*Instructions for the task:*
Go through the data and copy each line where the word "measured" shows up.

*Data provided:*
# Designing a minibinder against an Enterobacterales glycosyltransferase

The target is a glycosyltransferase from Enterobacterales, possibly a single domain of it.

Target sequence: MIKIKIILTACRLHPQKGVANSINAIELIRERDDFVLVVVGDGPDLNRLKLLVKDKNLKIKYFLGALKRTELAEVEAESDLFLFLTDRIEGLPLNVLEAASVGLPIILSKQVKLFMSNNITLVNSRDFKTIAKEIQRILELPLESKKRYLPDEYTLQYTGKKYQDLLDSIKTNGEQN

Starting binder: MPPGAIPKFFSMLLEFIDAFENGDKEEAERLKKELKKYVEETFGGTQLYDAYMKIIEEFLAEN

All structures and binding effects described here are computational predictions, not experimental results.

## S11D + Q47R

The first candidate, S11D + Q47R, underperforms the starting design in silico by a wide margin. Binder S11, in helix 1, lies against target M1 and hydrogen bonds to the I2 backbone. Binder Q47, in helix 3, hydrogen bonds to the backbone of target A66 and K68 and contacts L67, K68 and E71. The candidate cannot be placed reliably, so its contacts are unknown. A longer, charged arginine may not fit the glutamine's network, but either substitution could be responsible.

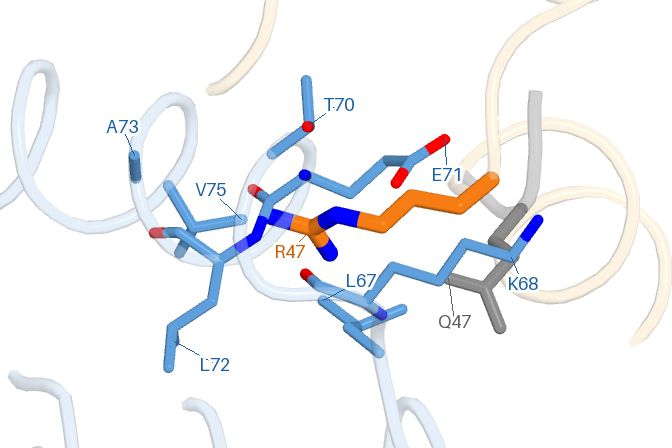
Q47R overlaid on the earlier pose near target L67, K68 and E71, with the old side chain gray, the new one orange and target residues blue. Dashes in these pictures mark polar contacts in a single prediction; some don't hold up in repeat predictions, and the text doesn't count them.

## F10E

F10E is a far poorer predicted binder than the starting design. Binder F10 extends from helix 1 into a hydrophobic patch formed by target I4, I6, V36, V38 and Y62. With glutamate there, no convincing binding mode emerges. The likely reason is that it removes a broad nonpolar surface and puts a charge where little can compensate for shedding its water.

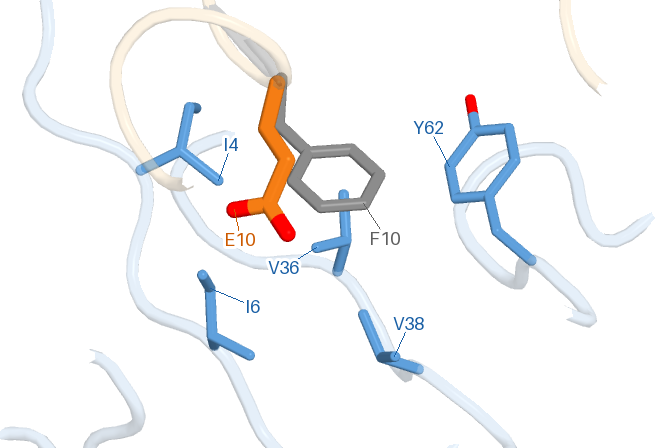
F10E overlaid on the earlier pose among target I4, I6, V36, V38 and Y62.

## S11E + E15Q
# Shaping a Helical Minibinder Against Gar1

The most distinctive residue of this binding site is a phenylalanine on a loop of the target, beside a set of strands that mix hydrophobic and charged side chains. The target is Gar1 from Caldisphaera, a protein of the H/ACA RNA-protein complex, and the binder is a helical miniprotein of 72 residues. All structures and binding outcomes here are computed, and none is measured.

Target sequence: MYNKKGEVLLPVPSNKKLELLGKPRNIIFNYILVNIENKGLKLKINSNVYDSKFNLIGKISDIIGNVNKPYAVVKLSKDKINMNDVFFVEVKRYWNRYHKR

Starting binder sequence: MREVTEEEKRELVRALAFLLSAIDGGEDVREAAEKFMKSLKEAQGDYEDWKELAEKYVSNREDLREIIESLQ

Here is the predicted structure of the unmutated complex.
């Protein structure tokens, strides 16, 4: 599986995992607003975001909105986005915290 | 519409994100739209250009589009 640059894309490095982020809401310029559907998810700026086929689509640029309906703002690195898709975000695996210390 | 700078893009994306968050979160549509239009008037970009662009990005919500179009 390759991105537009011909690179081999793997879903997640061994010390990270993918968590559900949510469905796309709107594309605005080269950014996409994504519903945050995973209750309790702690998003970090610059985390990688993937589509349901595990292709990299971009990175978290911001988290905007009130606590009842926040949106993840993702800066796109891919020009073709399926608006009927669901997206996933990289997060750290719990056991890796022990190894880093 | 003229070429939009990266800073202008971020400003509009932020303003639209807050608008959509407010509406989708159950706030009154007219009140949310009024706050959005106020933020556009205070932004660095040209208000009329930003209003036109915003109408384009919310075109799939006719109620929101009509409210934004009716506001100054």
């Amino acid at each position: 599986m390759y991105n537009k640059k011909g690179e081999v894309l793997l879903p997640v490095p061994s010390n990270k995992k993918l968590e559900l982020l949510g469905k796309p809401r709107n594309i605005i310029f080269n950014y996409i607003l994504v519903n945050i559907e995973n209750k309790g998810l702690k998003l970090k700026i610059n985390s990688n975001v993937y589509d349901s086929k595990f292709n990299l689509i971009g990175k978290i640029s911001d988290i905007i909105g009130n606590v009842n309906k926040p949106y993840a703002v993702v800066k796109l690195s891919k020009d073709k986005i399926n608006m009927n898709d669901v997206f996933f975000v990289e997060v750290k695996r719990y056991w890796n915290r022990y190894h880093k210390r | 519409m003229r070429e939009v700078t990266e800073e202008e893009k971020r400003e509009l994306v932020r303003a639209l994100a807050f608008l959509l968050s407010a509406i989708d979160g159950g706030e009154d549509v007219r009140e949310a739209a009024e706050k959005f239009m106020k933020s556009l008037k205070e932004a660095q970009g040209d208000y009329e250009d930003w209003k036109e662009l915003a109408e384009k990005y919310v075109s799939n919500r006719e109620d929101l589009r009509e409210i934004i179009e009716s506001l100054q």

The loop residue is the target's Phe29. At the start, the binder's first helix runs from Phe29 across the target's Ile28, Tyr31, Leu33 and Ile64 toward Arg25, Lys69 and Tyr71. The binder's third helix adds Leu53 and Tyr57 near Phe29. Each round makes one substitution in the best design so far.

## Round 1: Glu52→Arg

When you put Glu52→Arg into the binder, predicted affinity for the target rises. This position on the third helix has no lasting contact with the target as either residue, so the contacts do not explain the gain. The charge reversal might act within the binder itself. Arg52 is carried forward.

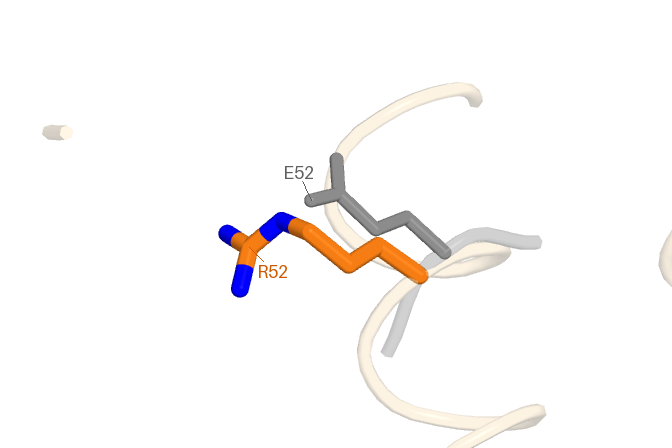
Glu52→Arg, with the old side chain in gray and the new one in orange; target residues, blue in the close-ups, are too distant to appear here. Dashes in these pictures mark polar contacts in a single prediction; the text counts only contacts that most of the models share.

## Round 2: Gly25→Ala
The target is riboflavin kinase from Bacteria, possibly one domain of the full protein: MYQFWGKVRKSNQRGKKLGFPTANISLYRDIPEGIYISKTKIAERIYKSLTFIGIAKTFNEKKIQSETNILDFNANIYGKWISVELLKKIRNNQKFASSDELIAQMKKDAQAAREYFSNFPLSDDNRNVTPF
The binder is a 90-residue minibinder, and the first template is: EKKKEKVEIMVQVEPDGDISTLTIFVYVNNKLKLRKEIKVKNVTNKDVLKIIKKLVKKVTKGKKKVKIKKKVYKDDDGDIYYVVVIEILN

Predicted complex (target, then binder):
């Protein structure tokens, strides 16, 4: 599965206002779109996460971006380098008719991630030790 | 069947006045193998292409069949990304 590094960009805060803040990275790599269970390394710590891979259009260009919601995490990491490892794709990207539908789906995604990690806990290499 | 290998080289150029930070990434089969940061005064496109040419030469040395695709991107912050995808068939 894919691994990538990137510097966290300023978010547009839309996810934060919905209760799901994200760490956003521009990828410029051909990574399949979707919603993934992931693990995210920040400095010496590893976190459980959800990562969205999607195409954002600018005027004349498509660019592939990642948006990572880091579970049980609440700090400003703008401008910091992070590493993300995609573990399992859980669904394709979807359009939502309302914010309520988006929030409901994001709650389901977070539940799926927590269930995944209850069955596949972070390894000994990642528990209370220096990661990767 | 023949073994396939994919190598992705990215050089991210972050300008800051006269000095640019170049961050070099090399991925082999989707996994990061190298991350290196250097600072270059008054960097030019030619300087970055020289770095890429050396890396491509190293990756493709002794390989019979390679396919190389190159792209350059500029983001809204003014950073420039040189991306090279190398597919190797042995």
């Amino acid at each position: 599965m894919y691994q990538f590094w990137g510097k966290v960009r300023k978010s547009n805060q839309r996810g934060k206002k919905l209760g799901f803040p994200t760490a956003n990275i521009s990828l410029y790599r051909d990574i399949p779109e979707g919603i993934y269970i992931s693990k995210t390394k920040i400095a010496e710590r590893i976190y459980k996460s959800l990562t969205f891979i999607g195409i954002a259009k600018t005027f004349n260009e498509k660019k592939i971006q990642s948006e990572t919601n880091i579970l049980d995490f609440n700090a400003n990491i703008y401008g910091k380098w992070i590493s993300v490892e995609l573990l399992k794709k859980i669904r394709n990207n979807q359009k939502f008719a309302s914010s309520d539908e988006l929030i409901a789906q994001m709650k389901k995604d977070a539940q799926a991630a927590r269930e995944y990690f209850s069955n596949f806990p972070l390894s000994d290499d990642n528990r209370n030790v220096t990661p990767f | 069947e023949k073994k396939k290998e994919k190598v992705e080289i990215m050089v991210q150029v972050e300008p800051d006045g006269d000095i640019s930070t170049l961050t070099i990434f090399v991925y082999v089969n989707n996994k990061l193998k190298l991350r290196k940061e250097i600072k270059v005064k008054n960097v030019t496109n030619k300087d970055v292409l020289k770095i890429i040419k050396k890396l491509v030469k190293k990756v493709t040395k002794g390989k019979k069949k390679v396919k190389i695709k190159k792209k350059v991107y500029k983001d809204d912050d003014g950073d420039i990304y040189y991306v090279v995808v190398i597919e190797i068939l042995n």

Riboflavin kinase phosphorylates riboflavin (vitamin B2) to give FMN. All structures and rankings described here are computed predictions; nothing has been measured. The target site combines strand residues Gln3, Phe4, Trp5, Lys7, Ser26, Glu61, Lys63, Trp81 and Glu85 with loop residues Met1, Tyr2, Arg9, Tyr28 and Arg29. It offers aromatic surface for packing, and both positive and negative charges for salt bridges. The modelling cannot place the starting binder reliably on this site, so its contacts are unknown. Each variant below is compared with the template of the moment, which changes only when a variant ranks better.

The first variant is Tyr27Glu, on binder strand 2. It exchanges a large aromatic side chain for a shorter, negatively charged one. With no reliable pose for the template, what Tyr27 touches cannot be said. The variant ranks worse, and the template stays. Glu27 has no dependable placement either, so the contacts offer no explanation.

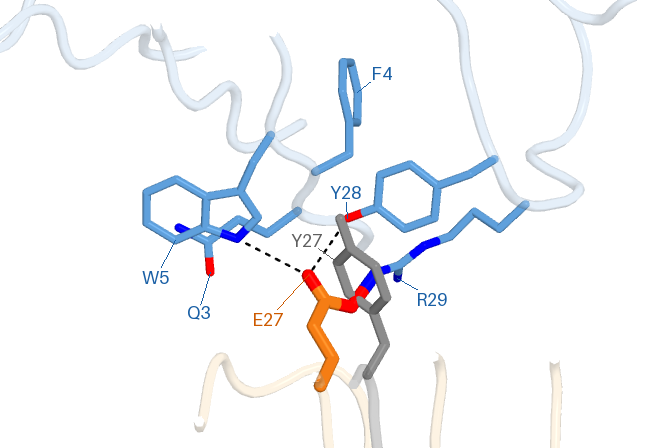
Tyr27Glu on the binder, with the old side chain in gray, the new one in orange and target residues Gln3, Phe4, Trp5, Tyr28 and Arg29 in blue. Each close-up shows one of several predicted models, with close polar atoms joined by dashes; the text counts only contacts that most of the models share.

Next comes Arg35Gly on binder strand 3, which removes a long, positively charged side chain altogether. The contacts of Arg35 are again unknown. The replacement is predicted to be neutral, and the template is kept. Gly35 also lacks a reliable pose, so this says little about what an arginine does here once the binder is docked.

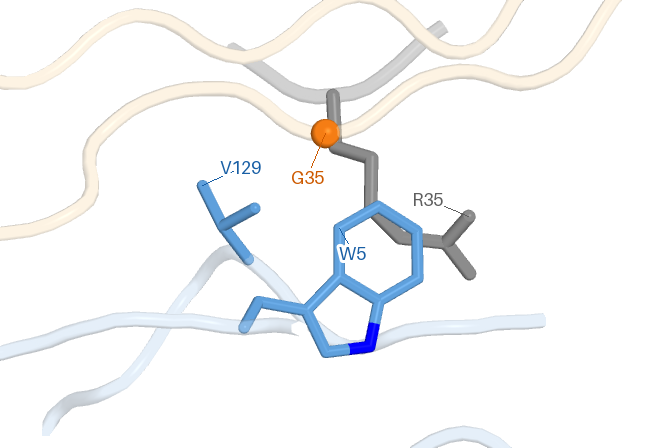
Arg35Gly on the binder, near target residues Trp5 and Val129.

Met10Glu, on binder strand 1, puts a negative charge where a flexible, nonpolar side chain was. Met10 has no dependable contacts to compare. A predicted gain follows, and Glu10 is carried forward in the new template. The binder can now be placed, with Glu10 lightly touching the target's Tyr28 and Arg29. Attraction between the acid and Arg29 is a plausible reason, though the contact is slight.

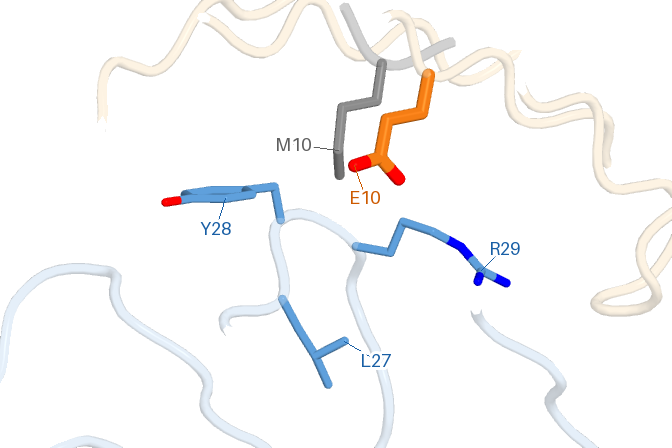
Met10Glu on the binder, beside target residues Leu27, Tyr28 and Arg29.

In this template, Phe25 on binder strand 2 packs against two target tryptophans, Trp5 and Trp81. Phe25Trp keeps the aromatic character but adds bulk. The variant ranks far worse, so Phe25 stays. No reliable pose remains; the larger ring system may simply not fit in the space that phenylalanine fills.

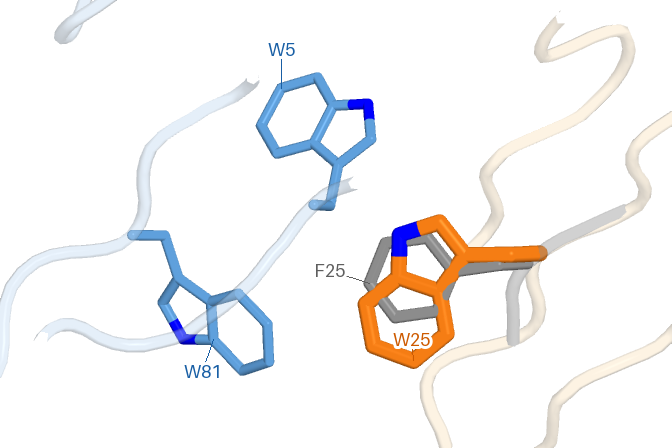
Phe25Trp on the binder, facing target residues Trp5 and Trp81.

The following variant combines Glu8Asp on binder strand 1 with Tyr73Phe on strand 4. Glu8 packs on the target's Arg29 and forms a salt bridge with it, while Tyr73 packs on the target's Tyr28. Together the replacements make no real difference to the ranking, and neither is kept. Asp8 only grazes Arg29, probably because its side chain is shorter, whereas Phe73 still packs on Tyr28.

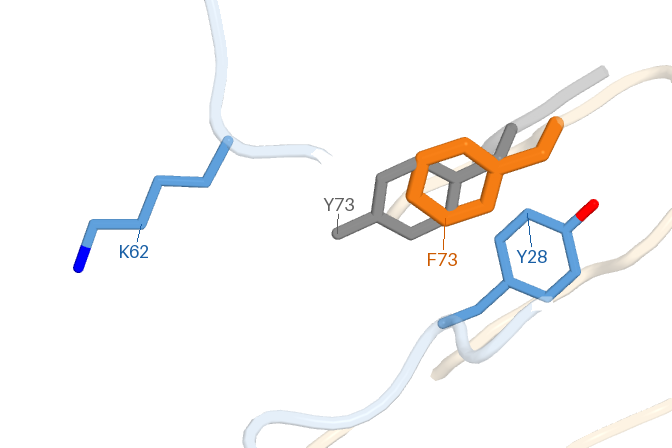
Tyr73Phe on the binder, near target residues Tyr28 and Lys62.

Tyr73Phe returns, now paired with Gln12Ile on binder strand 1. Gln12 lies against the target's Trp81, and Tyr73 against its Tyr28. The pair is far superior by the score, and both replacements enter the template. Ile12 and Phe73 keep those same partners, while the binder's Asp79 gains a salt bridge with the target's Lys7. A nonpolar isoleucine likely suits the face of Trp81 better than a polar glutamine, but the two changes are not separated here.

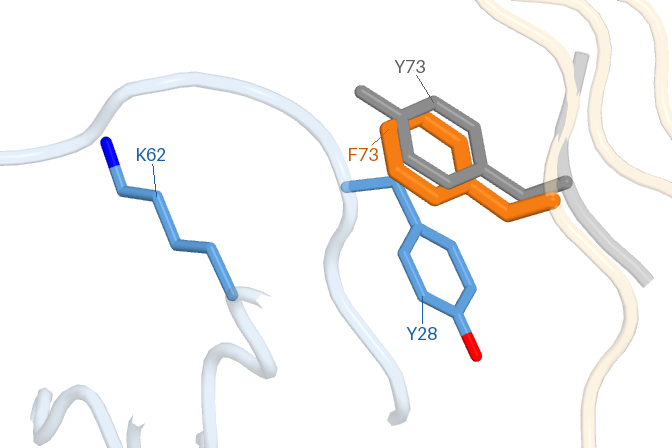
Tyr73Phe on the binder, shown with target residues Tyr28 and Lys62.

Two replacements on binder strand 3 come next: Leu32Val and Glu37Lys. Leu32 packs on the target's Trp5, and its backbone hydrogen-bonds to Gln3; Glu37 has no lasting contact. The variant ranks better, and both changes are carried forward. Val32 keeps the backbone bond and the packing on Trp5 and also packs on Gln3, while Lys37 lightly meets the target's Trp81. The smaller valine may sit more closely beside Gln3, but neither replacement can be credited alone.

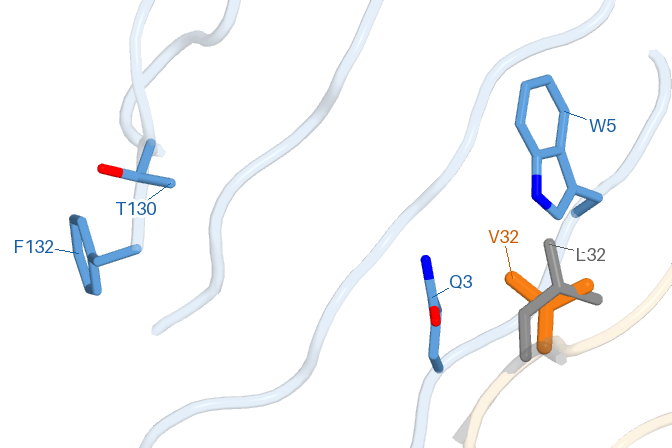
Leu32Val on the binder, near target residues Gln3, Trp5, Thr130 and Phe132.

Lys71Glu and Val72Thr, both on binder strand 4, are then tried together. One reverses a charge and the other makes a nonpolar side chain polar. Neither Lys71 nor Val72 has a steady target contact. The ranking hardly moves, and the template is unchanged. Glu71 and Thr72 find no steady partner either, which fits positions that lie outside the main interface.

*Task output:*
The most distinctive residue of this binding site is a phenylalanine on a loop of the target, beside a set of strands that mix hydrophobic and charged side chains. The target is Gar1 from Caldisphaera, a protein of the H/ACA RNA-protein complex, and the binder is a helical miniprotein of 72 residues. All structures and binding outcomes here are computed, and none is measured.
Riboflavin kinase phosphorylates riboflavin (vitamin B2) to give FMN. All structures and rankings described here are computed predictions; nothing has been measured. The target site combines strand residues Gln3, Phe4, Trp5, Lys7, Ser26, Glu61, Lys63, Trp81 and Glu85 with loop residues Met1, Tyr2, Arg9, Tyr28 and Arg29. It offers aromatic surface for packing, and both positive and negative charges for salt bridges. The modelling cannot place the starting binder reliably on this site, so its contacts are unknown. Each variant below is compared with the template of the moment, which changes only when a variant ranks better.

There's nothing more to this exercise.